Em Planta Expressão Gênica e Edição Gênica em Folhas de Bambu Moso

Summary

Neste estudo, um novo método de expressão gênica e edição gênica mediado por Agrobacterium foi desenvolvido em bambu. Este método melhorou muito a eficiência da validação da função gênica em bambu, o que tem implicações significativas para acelerar o processo de criação de bambu.

Abstract

Um novo método de transformação gênica em plantas foi desenvolvido para o bambu, o que evita a necessidade de processos demorados e trabalhosos de indução e regeneração de calos. Este método envolve a expressão gênica mediada por Agrobacterium via ferimento e vácuo para mudas de bambu. Demonstrou com sucesso a expressão de genes exógenos, como o RUBY reporter e o gene Cas9 , em folhas de bambu. A maior eficiência de transformação para o acúmulo de betalaína em mudas de RUBI foi obtida com o uso da linhagem GV3101, com percentual de 85,2% após a infecção. Embora o DNA estranho não tenha se integrado ao genoma do bambu, o método foi eficiente na expressão dos genes exógenos. Além disso, um sistema de edição genética também foi desenvolvido com um repórter nativo usando esse método, a partir do qual um mutante in situ gerado pelo gene editado da violaxantina desepoxidase de bambu (PeVDE) em folhas de bambu, com uma taxa de mutação de 17,33%. A mutação do PeVDE resultou na diminuição dos valores de têmpera não fotoquímica (NPQ) sob luz alta, que pode ser detectada com precisão por um fluorômetro. Isso torna o PeVDE editado um potencial repórter nativo para genes exógenos e endógenos em bambu. Com o repórter do PeVDE, um gene da cinamoil-CoA redutase foi editado com sucesso com uma taxa de mutação de 8,3%. Esta operação evita o processo de cultura de tecidos ou indução de calos, que é rápido e eficiente para expressar genes exógenos e edição de genes endógenos em bambu. Este método pode melhorar a eficiência da verificação da função gênica e ajudará a revelar os mecanismos moleculares das principais vias metabólicas no bambu.

Introduction

A investigação da função gênica no bambu é uma grande promessa para a compreensão avançada do bambu e para o desvendamento de seu potencial de modificação genética. Uma maneira eficaz disso pode ser alcançada através do processo de infecção mediada por Agrobacterium em folhas de bambu, pelo qual o fragmento de T-DNA contendo genes exógenos é introduzido nas células, levando posteriormente à expressão dos genes dentro das células foliares.

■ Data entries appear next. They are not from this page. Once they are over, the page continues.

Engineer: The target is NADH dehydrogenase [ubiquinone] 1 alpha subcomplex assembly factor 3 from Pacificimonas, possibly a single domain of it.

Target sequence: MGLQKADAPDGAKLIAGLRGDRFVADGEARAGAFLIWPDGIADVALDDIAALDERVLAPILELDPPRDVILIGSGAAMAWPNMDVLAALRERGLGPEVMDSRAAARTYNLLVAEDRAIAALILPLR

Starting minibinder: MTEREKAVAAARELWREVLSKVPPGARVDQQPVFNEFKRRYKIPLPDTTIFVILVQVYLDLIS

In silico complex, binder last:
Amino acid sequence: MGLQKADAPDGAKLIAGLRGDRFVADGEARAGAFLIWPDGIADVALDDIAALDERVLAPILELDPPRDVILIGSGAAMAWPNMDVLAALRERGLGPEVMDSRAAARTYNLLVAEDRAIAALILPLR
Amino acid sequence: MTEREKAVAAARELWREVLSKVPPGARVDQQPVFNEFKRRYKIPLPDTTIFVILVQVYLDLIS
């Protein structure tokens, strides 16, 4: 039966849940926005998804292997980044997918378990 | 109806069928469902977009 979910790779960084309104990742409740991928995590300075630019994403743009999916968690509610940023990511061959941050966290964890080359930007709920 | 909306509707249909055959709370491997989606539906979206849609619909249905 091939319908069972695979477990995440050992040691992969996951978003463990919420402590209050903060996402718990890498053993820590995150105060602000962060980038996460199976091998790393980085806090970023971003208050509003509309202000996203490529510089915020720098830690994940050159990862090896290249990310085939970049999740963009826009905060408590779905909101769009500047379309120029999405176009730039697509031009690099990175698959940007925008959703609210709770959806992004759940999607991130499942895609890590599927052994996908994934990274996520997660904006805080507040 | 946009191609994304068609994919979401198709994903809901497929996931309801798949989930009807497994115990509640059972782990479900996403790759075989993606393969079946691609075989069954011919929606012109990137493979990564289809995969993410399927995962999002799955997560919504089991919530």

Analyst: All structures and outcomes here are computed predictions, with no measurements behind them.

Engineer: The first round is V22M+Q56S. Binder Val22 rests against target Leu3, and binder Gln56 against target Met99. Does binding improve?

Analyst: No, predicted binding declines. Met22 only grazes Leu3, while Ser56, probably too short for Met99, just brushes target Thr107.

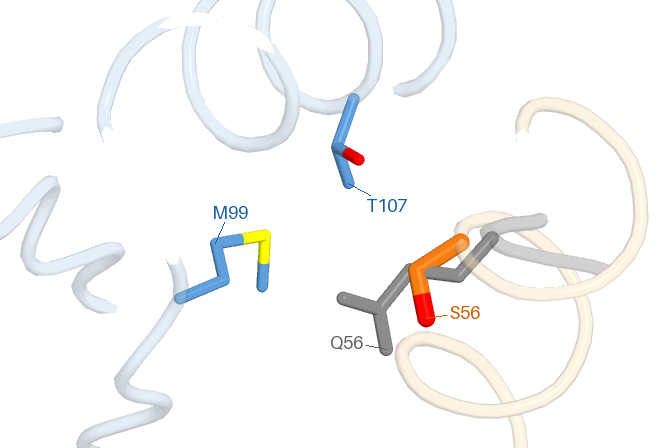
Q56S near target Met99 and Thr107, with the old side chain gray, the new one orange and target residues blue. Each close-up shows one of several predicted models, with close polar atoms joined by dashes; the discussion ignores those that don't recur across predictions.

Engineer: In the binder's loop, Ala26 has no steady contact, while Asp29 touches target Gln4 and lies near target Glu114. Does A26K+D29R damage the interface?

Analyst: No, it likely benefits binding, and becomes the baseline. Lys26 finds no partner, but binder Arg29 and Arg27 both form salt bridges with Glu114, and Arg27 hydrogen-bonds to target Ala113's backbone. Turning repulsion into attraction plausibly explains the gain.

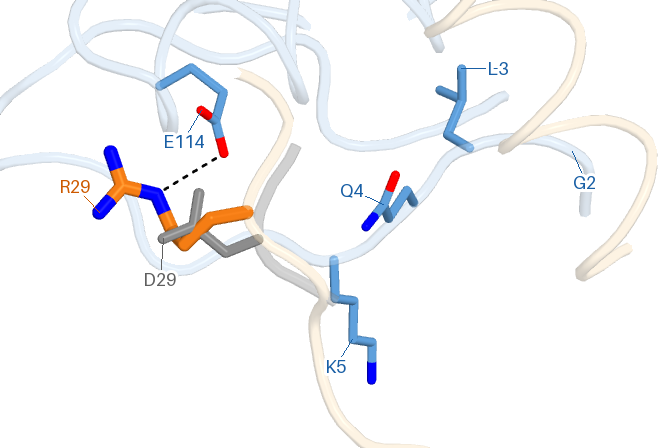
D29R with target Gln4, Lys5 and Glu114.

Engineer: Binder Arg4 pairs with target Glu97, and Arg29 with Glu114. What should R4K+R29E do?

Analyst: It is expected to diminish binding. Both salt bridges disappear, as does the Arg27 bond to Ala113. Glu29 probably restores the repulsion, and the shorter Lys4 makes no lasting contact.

O bambu é um recurso valioso e renovável com uma ampla gama de aplicações na fabricação, arte e pesquisa. O bambu possui excelentes propriedades da madeira, como alta resistência mecânica, tenacid....

Protocol

1. Preparo de mudas de bambu

1. Preparar mudas de bambu moso (Phyllostachys edulis) usando sementes colhidas em Guilin, Guangxi, China. Comece mergulhando as sementes em água por 2-3 dias, certificando-se de trocar a água diariamente. Em seguida, crie um substrato misturando solo e vermiculita em uma proporção de 3:1.
2. Semear as sementes embebidas no substrato para germinação. Manter as mudas em condições de laboratório, mantendo a temperatura entre 18-25 °C. Garanta u.......

Discussion

Este método reduz significativamente o tempo necessário em comparação com os métodos tradicionais de transformação genética, que normalmente levam 1-2 anos, e alcança a expressão transitória de genes exógenos e edição gênica de genes endógenos dentro de 5 dias. No entanto, este método tem limitações, pois só pode transformar uma pequena proporção de células, e as folhas editadas por genes são quiméricas e não têm a capacidade de se regenerar em plantas completas. No entanto, esta tecnologia de .......

Materials

Name	Company	Catalog Number	Comments
35S::RUBY	Addgene, United States	160908	Plamid construct
Agrobacterium competent cells of GV3101, EHA105,LBA4404, and AGL1	Biomed, China	BC304-01, BC303-01, BC301-01, and BC302-01	For Agrobacterium infection
CTAB	Sigma-Aldrich, United States	57-09-0	DNA extraction
Imaging-PAM fluorometer	Walz, Effeltrich, Germany		Detect chlorophyll fluorescence of bamboo leaves
ImagingWin	Walz, Effeltrich, Germany		Software for Imaging-PAM fluorometer
Paq CI or Aar I	NEB, United States	R0745S	Incorporate the target sequence onto the CRISPR/Cas9 vector.
PrimeSTAR Max DNA polymerase	Takara, Japan	R045Q	For gene cloning
T4 DNA ligase	NEB, United States	M0202V	Incorporate the target sequence onto the CRISPR/Cas9 vector.